Quisiera detenerme en la resolución final del film por cuanto en ella se encuentran algunas de las claves que, conocida la posición otorgada al espectador, hacen inequívoco el reclamo a su contestación al status quo de la España de mediados de la década de los cincuenta. Tras el desvelo del secreto, Isabel decide desoir la perentoria propuesta de huida a Madrid formulada por Federico para quedarse en la capital de provincias y encerrarse definitivamente en su casa aferrada a su condición de soltera humillada. Este estoico consentimiento de la derrota tiene su corolario en su alter ego, el profesor don Tomás. Este personaje acredita, no por azar, marcadas concomitancias con el de Isabel. Víctima también de una broma por parte de la cuadrilla de Juan, igual que aquélla asimila con resignación ser chivo expiatorio del hastío existencial de la cuadrilla. Empero, el personaje de don Tomás proporciona profundidad y calado político-cultural a la tragedia esencialmente doméstica de Isabel. Don Tomás es un personaje clave, circunstancia que no pasó desapercibida al instituto censor. Se trata de un filósofo retirado voluntariamente de la palestra de la cultura que, tras ver publicadas sus obras completas, considera conclusa su trayectoria intelectual. Federico se entrevista con él para promover la publicación de alguno de sus escritos en la revista que dirige en Madrid, a lo cual obtiene una incontestable negativa. Afirma estar resignado a su biblioteca, a la lectura de los clásicos, al abismo del pasado dando la espalda al presente.

El comportamiento de Isabel y de don Tomás es políticamente idéntico: inhibición, retraimiento y abstención de toda respuesta a la agresión sufrida. La secuela de esa decisión es, nuevamente, semejante: ostracismo, burla e insularidad vital. Vistas así las cosas, la enseñanza (moraleja) que el espectador recibe no deja lugar a dudas: el silencio ante la realidad socio-política siempre obtiene como pago el enclaustramiento existencial.
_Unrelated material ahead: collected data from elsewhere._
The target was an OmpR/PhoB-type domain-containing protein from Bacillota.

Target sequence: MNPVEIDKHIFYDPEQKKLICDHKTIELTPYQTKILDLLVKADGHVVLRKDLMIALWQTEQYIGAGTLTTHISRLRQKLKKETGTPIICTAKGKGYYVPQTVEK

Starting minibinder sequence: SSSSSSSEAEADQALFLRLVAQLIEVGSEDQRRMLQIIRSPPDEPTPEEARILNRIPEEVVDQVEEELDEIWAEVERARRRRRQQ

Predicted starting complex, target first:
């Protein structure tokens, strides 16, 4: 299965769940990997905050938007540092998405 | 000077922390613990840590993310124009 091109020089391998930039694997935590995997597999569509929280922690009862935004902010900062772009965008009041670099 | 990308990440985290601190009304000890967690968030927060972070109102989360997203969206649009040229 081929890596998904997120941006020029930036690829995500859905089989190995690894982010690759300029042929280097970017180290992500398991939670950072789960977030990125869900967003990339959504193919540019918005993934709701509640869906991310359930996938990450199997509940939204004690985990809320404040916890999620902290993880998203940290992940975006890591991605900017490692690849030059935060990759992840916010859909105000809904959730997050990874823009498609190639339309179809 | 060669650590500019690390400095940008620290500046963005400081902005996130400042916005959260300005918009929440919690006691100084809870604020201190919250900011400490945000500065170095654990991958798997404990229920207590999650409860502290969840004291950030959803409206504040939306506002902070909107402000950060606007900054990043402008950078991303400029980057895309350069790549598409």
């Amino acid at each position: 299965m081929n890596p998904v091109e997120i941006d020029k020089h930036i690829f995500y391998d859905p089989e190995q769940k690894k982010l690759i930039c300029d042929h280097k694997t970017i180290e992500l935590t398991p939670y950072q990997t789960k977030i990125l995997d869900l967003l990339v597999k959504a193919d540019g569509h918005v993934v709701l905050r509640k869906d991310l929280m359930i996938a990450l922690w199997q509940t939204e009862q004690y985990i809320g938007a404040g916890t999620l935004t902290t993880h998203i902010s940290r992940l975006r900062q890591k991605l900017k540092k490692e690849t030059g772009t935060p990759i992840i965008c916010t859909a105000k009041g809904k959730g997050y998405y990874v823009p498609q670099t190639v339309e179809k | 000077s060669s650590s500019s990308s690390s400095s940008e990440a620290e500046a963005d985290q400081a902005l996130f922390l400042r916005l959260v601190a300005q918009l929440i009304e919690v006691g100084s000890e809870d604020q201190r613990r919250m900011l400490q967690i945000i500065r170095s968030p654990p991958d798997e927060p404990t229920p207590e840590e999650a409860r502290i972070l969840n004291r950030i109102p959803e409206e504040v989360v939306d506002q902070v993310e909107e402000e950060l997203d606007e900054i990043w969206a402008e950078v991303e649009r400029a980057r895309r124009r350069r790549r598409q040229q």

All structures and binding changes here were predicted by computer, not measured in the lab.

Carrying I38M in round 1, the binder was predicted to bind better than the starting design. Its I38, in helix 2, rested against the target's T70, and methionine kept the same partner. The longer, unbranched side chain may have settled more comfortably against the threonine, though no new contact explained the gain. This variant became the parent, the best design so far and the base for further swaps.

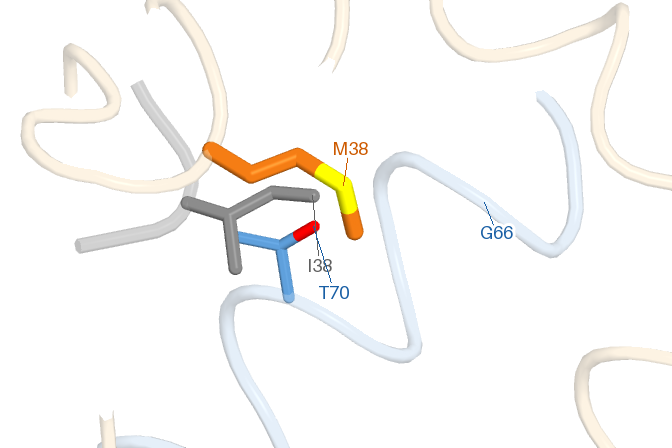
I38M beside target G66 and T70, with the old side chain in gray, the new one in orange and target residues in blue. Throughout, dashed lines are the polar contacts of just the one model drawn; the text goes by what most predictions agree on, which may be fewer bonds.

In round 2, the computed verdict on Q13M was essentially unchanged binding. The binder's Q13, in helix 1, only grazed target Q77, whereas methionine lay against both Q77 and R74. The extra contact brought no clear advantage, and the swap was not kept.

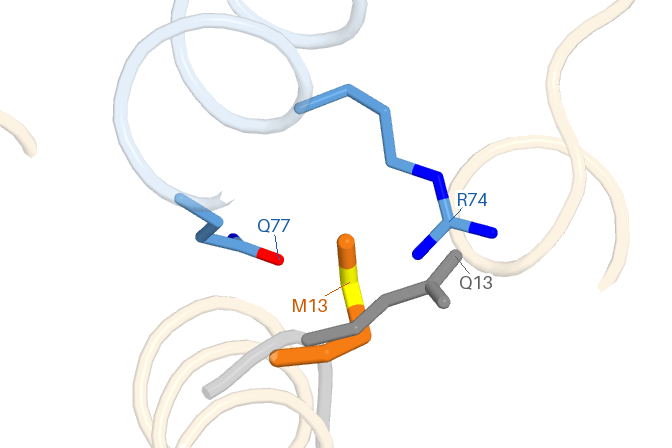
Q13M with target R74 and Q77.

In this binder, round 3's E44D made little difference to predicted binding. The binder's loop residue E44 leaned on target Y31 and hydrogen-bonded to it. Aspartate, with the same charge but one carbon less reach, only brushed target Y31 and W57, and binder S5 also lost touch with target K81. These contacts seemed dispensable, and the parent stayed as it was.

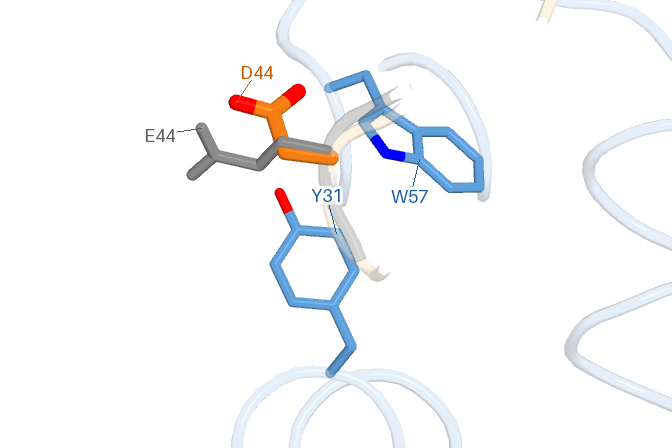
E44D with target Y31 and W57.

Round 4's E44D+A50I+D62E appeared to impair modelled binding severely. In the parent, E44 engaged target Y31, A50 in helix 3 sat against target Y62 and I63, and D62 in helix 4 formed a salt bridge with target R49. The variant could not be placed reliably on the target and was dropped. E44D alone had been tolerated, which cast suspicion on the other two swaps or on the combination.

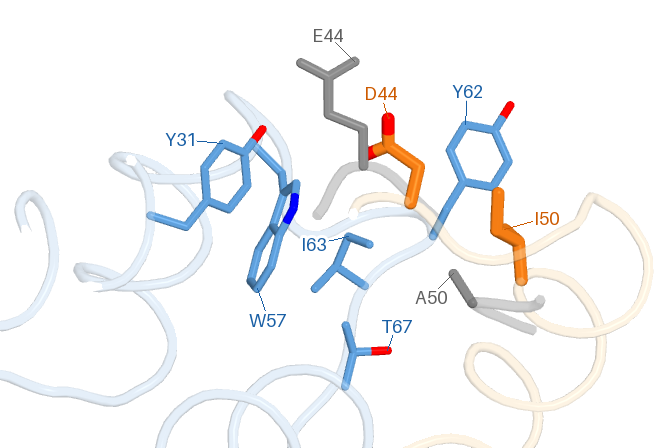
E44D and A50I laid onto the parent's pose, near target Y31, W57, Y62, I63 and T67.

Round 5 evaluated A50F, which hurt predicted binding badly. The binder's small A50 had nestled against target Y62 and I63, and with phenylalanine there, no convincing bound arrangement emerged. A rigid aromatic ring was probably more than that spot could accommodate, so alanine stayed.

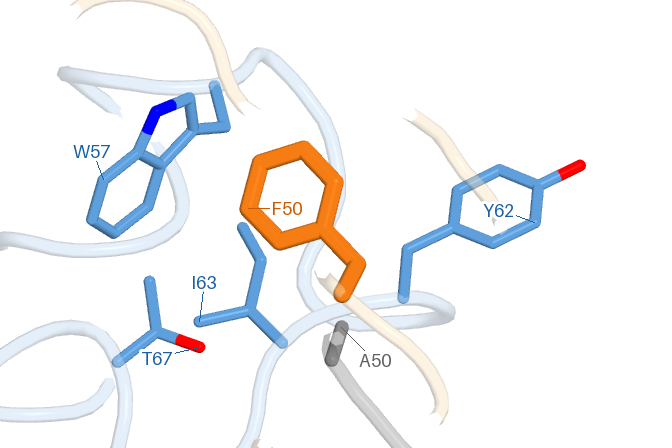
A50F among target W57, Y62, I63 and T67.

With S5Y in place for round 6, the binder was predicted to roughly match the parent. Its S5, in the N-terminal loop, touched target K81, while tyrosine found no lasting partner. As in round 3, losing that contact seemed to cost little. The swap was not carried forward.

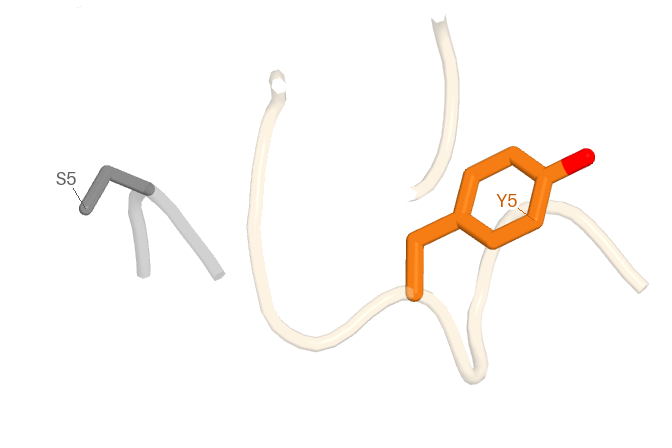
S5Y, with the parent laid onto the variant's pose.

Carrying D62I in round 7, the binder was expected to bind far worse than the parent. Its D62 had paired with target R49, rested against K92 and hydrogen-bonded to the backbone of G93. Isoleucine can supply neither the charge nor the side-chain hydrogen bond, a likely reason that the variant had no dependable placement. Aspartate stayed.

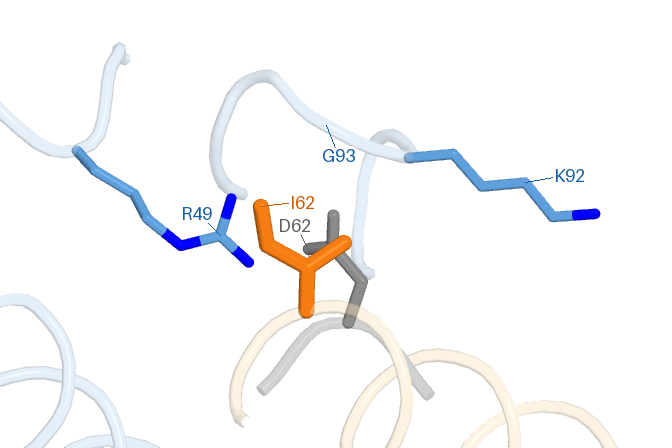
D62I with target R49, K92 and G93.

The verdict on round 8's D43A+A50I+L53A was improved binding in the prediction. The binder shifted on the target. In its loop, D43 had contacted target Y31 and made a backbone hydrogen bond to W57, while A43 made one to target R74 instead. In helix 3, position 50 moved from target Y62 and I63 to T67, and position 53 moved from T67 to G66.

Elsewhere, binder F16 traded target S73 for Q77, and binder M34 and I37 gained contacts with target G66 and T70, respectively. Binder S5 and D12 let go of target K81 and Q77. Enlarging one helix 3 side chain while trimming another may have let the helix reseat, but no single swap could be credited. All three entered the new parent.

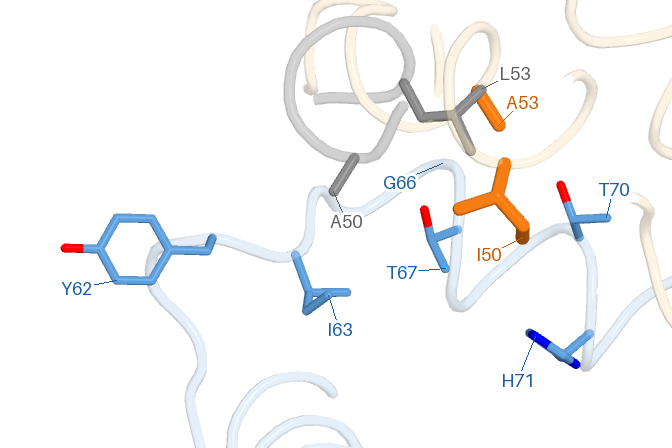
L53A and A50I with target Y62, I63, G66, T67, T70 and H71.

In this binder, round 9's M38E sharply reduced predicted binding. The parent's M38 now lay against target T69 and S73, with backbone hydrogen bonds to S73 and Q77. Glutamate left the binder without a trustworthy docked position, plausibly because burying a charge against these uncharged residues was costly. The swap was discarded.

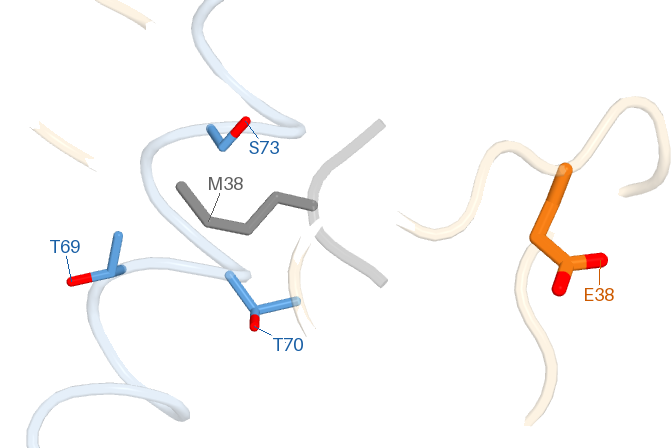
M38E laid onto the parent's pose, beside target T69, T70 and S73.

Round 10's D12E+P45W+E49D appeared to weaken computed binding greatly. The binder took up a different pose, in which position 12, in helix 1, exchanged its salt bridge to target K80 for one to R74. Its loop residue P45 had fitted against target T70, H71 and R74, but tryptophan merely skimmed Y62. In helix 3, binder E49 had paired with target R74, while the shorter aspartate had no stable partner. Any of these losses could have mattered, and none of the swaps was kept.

Al fin y a la postre, Calle Mayor no aspira sino, a la manera de la tragedia griega, a provocar una suerte de catarsis en el espectador; literalmente, a hacerle reconsiderar su actitud hacia la realidad por la contemplación del arte. Tomado así, Calle Mayor se emparenta con un film realizado en los primeros años del cinematógrafo, La reforma de un borracho (The Drunkard's reformation, 1909) de D. W. Griffith. Haciendo honor a su título, la historia de esta película se centra en narrar la metamorfosis sufrida por un alcohólico a resultas de su asistencia a una representación teatral en la que se muestra abiertamente el carácter pernicioso de su vicio. Ambos films hunden sus raíces en propósitos semejantes; a saber, el rechazo de una situación preexistente (la devastación humana provocada por la bebida y la desertización social fomentada por la dictadura), pero les distancia el carácter (explícito en Griffith, velado, casi cifrado en Bardem) de su impugnación. En USA, a finales de la primera década de este siglo, la crítica al alcoholismo era permitida (el alcoholismo era un problema casi de orden público) del mismo modo que a mediados de los cincuenta en España se disponía de todo un entramado burocrático dirigido a neutralizar cualquier referencia abiertamente crítica al sistema socio-político imperante. Esta desigualdad contextual es la que lleva a Bardem a regular sabiamente el punto de vista de su relato y a colocar a su espectador en la posición más incómoda: en el lugar desde donde la desazón suscitada pudiera hacerle reflexionar sobre su actitud ante la realidad.